Stored dataset items:
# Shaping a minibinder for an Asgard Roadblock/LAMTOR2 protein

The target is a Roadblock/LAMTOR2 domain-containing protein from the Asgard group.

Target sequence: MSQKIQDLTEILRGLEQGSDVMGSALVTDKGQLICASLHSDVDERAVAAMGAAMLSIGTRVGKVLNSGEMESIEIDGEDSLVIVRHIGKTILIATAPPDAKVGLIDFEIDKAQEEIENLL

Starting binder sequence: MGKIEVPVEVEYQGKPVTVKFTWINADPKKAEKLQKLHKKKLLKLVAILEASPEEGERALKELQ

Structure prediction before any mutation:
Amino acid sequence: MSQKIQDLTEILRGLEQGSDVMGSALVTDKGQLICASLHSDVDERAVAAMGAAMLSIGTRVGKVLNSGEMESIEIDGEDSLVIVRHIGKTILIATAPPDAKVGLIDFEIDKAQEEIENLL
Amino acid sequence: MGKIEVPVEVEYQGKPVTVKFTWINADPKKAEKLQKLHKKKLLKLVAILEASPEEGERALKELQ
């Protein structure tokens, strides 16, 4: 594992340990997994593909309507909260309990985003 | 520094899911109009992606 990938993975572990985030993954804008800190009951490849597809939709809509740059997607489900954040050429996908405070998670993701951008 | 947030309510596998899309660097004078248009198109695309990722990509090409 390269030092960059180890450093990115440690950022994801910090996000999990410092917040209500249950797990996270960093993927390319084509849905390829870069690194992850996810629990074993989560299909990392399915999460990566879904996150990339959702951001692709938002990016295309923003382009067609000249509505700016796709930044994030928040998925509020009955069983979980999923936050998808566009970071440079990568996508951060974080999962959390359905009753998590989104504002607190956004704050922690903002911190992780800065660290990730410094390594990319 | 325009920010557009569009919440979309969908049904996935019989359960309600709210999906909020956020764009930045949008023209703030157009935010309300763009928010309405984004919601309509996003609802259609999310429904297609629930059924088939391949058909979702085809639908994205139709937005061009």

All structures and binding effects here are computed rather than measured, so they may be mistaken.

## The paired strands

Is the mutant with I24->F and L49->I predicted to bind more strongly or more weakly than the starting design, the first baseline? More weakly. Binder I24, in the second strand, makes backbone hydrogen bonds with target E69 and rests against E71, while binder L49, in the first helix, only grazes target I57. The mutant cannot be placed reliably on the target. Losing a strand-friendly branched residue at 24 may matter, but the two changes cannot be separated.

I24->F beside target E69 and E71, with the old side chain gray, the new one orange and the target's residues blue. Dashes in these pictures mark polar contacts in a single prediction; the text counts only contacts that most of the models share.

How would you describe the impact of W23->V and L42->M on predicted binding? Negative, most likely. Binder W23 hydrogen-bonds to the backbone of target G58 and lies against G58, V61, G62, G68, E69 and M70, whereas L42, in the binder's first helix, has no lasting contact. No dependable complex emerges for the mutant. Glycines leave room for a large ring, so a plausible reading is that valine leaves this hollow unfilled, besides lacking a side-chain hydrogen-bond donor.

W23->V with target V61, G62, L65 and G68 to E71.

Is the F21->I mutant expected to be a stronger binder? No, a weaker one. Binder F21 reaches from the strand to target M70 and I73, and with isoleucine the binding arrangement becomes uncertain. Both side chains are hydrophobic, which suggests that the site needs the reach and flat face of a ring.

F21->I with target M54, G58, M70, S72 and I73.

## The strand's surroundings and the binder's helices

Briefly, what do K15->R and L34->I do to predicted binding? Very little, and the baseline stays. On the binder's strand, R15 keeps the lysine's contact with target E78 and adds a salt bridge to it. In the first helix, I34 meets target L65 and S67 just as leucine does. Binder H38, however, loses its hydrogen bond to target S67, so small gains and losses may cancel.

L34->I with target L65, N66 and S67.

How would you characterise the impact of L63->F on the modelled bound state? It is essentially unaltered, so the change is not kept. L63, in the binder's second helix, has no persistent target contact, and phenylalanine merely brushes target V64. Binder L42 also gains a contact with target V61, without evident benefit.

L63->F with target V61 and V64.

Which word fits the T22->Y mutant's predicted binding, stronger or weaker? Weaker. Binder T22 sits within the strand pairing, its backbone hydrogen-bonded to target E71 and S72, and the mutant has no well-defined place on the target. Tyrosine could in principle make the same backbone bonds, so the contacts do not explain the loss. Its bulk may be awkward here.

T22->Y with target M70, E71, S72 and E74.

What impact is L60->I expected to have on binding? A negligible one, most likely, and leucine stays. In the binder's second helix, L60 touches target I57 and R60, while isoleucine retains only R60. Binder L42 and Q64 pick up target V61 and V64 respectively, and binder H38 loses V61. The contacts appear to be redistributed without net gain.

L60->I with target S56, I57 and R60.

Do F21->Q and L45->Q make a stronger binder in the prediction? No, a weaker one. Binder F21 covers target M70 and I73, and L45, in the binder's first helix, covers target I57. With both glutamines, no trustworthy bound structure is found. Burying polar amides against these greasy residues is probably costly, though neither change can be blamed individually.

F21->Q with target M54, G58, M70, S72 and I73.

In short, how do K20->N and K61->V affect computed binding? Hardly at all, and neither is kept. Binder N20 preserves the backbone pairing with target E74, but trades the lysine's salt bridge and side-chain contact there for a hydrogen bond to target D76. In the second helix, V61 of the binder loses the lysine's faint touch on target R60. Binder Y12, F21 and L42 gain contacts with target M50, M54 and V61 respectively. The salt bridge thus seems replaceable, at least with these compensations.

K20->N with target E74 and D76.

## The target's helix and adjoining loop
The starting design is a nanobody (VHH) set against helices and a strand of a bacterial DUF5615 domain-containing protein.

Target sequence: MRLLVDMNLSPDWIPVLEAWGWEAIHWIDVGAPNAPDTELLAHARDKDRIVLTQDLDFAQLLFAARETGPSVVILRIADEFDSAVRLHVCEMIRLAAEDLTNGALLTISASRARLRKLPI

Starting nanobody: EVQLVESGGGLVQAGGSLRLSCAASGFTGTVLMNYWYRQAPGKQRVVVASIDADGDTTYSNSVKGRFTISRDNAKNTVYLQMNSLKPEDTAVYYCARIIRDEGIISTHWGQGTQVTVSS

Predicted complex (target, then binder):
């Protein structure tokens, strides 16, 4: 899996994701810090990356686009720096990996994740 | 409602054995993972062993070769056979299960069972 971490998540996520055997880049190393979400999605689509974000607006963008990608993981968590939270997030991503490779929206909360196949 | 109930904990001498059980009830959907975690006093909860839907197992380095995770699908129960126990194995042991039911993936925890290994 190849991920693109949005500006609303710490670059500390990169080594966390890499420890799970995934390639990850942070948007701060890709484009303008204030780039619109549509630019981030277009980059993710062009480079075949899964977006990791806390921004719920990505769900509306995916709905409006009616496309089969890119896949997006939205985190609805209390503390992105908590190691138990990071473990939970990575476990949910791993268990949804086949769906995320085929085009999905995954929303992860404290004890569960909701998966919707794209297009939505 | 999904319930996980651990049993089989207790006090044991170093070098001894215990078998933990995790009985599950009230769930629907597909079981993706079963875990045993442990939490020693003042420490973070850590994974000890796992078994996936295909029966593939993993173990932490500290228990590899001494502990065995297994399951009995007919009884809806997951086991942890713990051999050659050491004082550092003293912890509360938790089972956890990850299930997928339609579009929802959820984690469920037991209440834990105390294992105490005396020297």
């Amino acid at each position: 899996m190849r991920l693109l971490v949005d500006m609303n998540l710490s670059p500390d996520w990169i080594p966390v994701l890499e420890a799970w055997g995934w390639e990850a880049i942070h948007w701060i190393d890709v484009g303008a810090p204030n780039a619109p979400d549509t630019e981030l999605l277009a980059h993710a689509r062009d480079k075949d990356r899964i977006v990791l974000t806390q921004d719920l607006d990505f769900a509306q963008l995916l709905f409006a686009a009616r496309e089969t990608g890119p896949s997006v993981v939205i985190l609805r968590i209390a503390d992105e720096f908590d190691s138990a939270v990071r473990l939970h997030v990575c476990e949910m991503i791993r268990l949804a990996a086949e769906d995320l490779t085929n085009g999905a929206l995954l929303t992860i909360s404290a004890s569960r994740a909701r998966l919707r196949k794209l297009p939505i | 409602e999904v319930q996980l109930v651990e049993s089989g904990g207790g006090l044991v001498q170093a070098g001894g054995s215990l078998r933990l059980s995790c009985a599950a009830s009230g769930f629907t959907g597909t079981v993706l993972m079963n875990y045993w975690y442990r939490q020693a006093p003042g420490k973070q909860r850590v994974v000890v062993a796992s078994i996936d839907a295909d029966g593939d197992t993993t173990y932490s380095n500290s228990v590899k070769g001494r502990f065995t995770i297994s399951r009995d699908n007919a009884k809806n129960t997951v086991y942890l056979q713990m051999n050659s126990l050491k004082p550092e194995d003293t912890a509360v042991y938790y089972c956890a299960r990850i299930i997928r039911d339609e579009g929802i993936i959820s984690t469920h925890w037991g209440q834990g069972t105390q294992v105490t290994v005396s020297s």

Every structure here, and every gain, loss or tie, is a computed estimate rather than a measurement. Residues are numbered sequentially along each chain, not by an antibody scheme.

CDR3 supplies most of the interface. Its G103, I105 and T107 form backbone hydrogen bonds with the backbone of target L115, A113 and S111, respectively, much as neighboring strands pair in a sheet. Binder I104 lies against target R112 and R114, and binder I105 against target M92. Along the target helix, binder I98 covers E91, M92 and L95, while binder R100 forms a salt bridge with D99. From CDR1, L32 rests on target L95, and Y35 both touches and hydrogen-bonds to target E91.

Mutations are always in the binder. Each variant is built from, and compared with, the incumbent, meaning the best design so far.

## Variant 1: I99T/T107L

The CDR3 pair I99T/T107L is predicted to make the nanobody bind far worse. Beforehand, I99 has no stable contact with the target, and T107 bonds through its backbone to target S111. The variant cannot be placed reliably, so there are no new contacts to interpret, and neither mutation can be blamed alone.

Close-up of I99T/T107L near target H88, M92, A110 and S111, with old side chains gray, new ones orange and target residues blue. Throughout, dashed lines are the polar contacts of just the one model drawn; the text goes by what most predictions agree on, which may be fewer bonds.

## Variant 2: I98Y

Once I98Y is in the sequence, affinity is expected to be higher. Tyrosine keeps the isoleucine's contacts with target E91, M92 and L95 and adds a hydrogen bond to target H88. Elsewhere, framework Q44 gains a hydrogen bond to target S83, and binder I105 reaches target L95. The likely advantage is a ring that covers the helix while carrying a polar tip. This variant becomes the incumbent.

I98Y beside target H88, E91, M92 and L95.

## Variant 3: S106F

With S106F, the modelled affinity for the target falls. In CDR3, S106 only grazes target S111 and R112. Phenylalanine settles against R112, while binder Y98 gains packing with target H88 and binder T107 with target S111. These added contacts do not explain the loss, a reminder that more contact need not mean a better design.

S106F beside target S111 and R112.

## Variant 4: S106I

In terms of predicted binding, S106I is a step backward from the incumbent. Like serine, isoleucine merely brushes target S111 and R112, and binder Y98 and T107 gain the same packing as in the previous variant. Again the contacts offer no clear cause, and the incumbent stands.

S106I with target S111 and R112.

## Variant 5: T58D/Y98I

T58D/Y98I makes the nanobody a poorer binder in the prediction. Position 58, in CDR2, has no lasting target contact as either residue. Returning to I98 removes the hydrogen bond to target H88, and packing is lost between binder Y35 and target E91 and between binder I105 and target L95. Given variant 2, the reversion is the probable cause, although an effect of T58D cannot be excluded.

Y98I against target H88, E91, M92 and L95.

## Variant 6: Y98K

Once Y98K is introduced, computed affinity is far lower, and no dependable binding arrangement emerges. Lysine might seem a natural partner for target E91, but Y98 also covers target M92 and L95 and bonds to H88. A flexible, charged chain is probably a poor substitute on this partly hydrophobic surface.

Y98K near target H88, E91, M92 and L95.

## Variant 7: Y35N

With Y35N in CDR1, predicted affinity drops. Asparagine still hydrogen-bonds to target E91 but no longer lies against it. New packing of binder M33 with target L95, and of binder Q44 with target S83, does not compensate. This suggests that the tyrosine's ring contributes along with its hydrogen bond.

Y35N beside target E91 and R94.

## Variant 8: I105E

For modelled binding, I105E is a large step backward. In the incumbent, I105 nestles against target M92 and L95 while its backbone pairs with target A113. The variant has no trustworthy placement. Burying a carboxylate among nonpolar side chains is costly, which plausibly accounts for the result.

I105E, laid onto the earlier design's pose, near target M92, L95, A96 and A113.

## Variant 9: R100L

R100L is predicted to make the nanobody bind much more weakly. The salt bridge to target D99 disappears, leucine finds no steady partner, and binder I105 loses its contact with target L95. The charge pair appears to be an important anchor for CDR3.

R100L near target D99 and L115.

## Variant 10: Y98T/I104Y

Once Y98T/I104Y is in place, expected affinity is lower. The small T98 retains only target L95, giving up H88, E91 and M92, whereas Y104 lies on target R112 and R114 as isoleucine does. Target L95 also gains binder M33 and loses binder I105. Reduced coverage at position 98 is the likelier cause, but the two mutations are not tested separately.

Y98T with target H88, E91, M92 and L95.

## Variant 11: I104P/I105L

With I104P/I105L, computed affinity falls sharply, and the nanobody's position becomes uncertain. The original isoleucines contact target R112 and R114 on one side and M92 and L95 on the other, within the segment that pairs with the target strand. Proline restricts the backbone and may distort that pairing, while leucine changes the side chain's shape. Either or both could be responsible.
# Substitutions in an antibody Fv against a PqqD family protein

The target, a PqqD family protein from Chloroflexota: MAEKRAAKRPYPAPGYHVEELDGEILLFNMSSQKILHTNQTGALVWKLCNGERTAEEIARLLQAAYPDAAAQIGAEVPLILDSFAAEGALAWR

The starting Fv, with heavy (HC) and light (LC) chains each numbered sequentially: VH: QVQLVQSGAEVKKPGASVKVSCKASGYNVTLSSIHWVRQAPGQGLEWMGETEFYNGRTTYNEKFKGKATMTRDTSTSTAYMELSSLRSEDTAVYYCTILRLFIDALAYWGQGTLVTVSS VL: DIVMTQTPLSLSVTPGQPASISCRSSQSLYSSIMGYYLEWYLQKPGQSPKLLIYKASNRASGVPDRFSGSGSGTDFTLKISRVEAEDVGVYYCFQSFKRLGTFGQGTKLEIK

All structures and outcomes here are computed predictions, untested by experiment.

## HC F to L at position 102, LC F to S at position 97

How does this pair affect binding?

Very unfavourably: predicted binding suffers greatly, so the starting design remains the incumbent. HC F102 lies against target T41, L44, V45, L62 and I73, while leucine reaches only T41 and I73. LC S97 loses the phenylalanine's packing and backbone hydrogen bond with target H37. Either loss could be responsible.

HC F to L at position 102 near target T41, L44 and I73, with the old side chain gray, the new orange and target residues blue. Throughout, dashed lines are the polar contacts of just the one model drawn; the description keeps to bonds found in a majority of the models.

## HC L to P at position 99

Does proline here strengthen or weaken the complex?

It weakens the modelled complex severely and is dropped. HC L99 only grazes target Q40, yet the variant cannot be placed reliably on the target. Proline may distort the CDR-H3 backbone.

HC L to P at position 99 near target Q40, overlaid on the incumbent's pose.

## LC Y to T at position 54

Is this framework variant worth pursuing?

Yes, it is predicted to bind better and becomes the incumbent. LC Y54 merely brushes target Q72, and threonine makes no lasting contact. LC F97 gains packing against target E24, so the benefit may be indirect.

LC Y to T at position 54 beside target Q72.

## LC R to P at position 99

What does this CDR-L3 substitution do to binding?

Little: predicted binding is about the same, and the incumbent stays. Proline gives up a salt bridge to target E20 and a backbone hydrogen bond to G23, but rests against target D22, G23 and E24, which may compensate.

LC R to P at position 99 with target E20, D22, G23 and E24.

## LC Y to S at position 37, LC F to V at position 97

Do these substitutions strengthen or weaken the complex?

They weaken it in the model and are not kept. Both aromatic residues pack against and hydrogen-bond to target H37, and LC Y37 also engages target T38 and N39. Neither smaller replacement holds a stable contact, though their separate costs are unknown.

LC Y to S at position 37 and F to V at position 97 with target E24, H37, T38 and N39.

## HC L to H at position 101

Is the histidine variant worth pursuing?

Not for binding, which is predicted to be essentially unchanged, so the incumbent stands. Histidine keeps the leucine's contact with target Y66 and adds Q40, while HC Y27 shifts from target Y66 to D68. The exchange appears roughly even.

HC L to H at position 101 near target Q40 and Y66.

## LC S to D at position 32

TASK PROMPT: Write down exactly the span of lines above from the one containing "S106F beside target S111 and R112." to the one containing "In terms of", both ends included.

YOUR RESPONSE:
S106F beside target S111 and R112.

## Variant 4: S106I

In terms of predicted binding, S106I is a step backward from the incumbent. Like serine, isoleucine merely brushes target S111 and R112, and binder Y98 and T107 gain the same packing as in the previous variant. Again the contacts offer no clear cause, and the incumbent stands.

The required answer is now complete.